Mrs. Carnochan was a small, plain, white-capped, black-garbed lady of nearly seventy, of the utmost respectability, whose large, drooping, but perceptive china blue eyes gazed not always benignly at what she evidently regarded as the tinselly aspects of such rich Johnny-come-latelies as the Vanderbilt clan. It was not that she scorned all the summer newcomers. But she picked and chose among them. She liked the staid, churchgoing Mrs. Alice Vanderbilt and called at the Breakers, but she avoided her imperious sister-in-law, Alva, and she would never have attended a party given by the flamboyant Mrs. Stuyvesant Fish. Nor did she ever forget that she hailed back to the pre-gilded age of a literary Newport, the summer home of Julia Ward Howe, of Thomas Higginson, of Longfellow, the Newport that had enchanted the young Henry James and whose meadows and rocky shores had been painted by John La Farge and Kensett. Eliza Carnochan numbered two colonial governors among her forebears. It was known that both her grandmothers had been Saltonstalls.

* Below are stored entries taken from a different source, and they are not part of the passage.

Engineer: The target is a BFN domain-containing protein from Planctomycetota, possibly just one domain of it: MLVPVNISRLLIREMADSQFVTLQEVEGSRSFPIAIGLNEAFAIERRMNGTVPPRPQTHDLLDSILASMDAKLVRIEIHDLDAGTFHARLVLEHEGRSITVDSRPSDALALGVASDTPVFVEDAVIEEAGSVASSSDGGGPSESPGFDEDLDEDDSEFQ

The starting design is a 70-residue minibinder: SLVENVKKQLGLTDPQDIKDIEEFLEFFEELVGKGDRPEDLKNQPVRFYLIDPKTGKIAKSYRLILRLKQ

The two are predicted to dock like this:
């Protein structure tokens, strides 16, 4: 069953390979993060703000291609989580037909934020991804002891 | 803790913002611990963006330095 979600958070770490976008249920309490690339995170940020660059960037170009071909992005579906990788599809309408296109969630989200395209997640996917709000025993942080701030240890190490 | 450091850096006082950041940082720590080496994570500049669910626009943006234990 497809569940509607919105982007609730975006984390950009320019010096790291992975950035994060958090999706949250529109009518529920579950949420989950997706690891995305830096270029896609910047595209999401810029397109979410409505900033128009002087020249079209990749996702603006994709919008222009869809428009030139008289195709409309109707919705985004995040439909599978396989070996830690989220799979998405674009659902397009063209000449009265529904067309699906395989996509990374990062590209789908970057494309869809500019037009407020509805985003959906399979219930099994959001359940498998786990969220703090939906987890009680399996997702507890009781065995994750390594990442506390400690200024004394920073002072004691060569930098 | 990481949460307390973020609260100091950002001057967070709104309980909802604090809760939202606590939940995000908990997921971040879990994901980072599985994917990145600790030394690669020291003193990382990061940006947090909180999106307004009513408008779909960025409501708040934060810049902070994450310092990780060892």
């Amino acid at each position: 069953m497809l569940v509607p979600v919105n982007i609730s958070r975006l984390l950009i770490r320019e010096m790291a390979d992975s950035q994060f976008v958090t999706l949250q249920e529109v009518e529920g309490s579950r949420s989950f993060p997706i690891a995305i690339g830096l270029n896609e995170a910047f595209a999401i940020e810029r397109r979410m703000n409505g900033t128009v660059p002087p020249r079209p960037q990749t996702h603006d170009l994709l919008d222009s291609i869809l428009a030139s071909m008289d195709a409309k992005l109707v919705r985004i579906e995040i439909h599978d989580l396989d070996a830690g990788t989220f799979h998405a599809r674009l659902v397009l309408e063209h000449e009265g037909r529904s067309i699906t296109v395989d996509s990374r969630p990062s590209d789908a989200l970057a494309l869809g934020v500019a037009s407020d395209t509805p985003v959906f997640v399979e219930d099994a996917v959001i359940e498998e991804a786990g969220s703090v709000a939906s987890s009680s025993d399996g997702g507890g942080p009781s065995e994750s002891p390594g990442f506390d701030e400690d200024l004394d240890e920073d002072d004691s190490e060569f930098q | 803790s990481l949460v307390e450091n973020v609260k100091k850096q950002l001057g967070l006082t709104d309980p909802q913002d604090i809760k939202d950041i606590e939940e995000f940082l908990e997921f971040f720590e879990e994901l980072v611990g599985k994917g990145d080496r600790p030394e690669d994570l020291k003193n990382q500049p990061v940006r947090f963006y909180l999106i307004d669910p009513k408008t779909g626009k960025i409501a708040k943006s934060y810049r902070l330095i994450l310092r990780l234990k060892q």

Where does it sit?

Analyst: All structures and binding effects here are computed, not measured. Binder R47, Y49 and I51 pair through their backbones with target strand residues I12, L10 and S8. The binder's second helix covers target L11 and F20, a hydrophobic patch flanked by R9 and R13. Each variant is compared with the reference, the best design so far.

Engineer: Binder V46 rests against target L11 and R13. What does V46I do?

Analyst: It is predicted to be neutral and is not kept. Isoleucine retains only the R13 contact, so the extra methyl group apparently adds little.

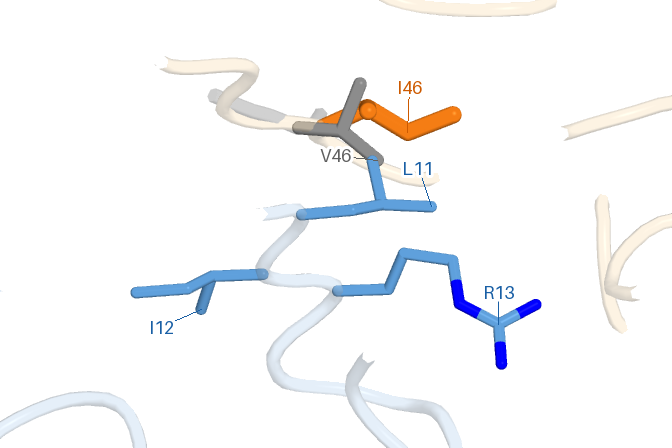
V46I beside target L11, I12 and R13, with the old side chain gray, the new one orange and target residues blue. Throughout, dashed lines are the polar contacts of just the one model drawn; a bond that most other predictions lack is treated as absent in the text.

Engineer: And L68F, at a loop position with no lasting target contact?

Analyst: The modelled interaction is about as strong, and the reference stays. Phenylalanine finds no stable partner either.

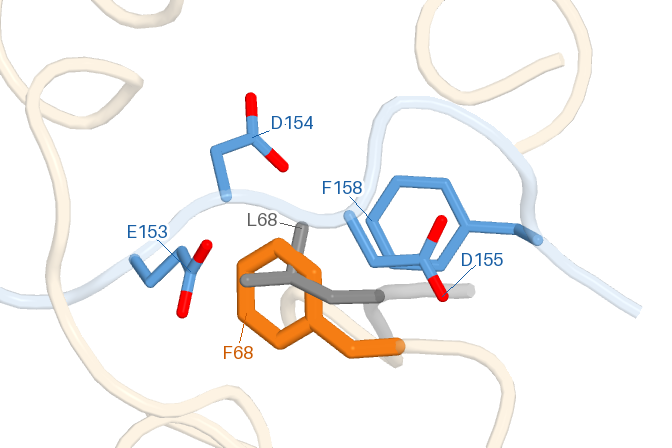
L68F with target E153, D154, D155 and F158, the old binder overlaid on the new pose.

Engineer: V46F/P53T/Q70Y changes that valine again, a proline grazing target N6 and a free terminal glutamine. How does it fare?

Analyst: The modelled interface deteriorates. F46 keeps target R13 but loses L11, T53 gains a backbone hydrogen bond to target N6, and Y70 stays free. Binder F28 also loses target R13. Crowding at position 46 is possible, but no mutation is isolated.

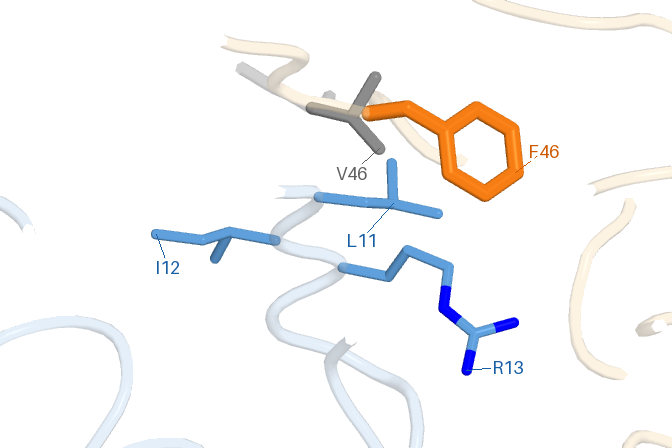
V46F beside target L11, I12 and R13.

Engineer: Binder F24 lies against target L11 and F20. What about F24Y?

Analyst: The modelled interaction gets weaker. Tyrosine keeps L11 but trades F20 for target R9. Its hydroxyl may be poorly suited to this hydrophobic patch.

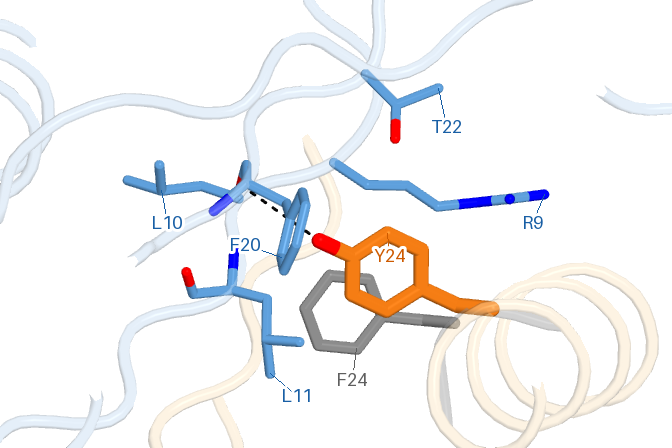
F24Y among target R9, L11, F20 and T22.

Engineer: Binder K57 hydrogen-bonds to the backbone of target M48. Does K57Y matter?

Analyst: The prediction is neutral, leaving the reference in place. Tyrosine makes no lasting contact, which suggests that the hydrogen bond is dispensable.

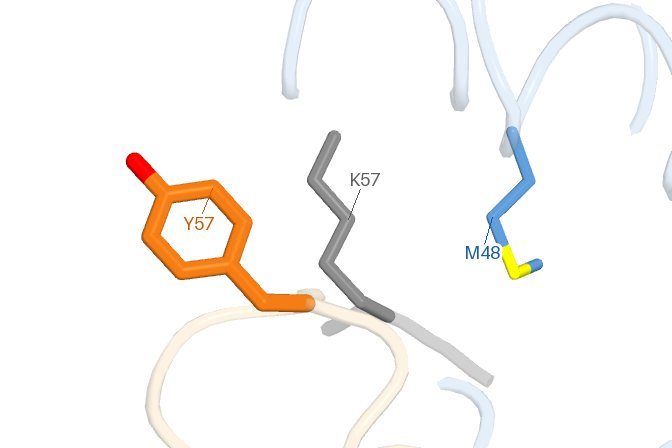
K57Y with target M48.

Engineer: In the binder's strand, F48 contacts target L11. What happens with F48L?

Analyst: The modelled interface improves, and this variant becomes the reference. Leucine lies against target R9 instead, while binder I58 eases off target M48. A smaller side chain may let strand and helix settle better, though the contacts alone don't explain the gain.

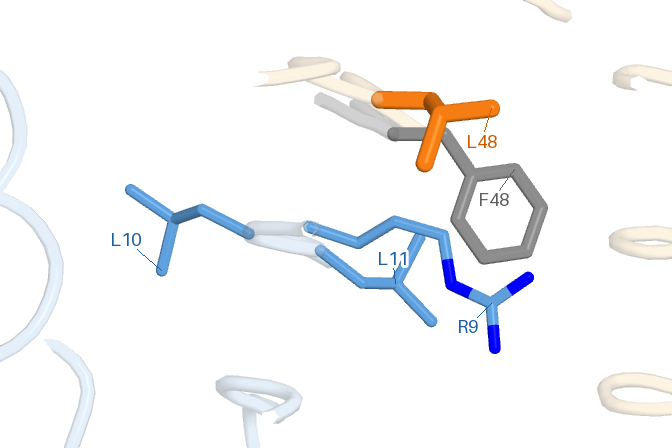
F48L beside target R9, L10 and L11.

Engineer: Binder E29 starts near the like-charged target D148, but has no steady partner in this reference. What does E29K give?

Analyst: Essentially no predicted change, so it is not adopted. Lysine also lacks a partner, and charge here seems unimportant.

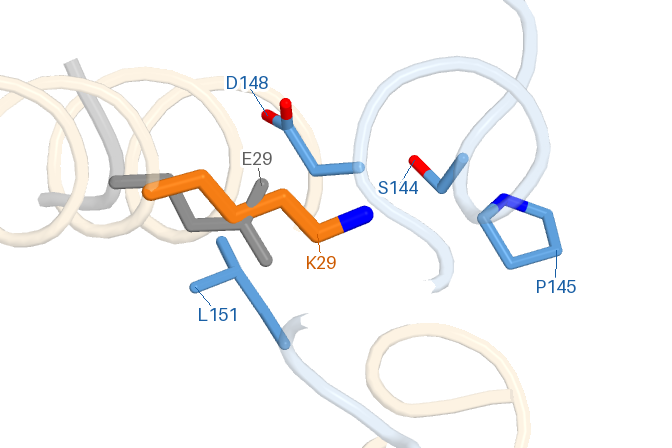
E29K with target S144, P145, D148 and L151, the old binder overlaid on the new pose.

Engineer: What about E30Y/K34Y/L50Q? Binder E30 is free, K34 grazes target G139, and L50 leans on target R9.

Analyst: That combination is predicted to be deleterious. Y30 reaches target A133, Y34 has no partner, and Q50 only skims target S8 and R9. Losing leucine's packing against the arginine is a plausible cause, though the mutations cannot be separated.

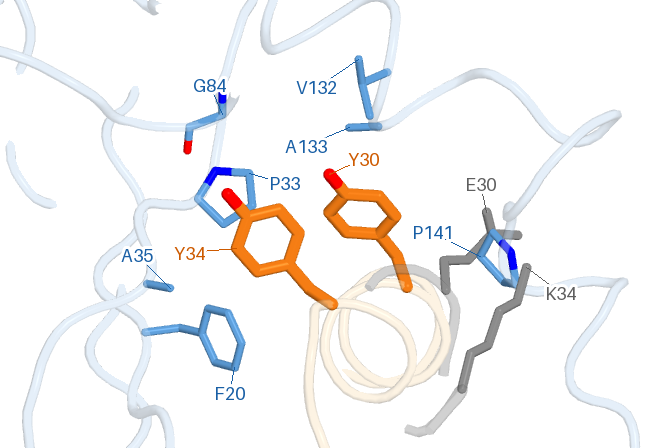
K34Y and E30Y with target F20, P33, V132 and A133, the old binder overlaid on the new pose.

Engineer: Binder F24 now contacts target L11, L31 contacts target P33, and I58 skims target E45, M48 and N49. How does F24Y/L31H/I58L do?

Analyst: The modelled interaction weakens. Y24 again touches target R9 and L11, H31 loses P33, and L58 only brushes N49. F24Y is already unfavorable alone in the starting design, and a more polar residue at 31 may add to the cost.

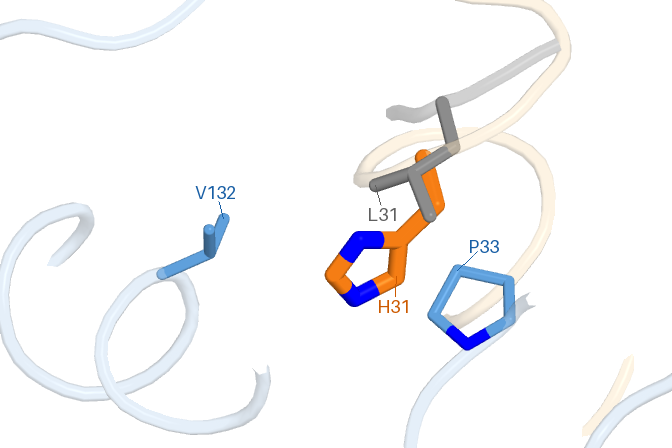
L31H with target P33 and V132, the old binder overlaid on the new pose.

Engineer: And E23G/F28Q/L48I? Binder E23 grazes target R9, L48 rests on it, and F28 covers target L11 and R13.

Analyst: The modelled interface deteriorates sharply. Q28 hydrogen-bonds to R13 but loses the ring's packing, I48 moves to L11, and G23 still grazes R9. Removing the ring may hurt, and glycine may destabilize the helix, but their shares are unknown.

She was essentially satisfied with the role which she knew had been assigned to her by her friends, neighbors, and many visiting descendants. She was to be the steadying force in a changing world, a gentle reminder—never a comminatory one—of the necessity of preserving some minimum of standards in manners and morals. Like the elderly and benevolent late Queen Victoria, reigning over the pomp of her far-flung empire and softening the mailed fist of the Raj, so did Eliza Carnochan remind the barons of steel and oil that money was not and could not be everything. In New York, of course, Eliza's sober brownstone on West Fifty-seventh Street was dwarfed to nothing by the giant Vanderbilt copy of Blois on the Fifth Avenue corner, but in Newport, Washington Street was still recognized by the Breakers.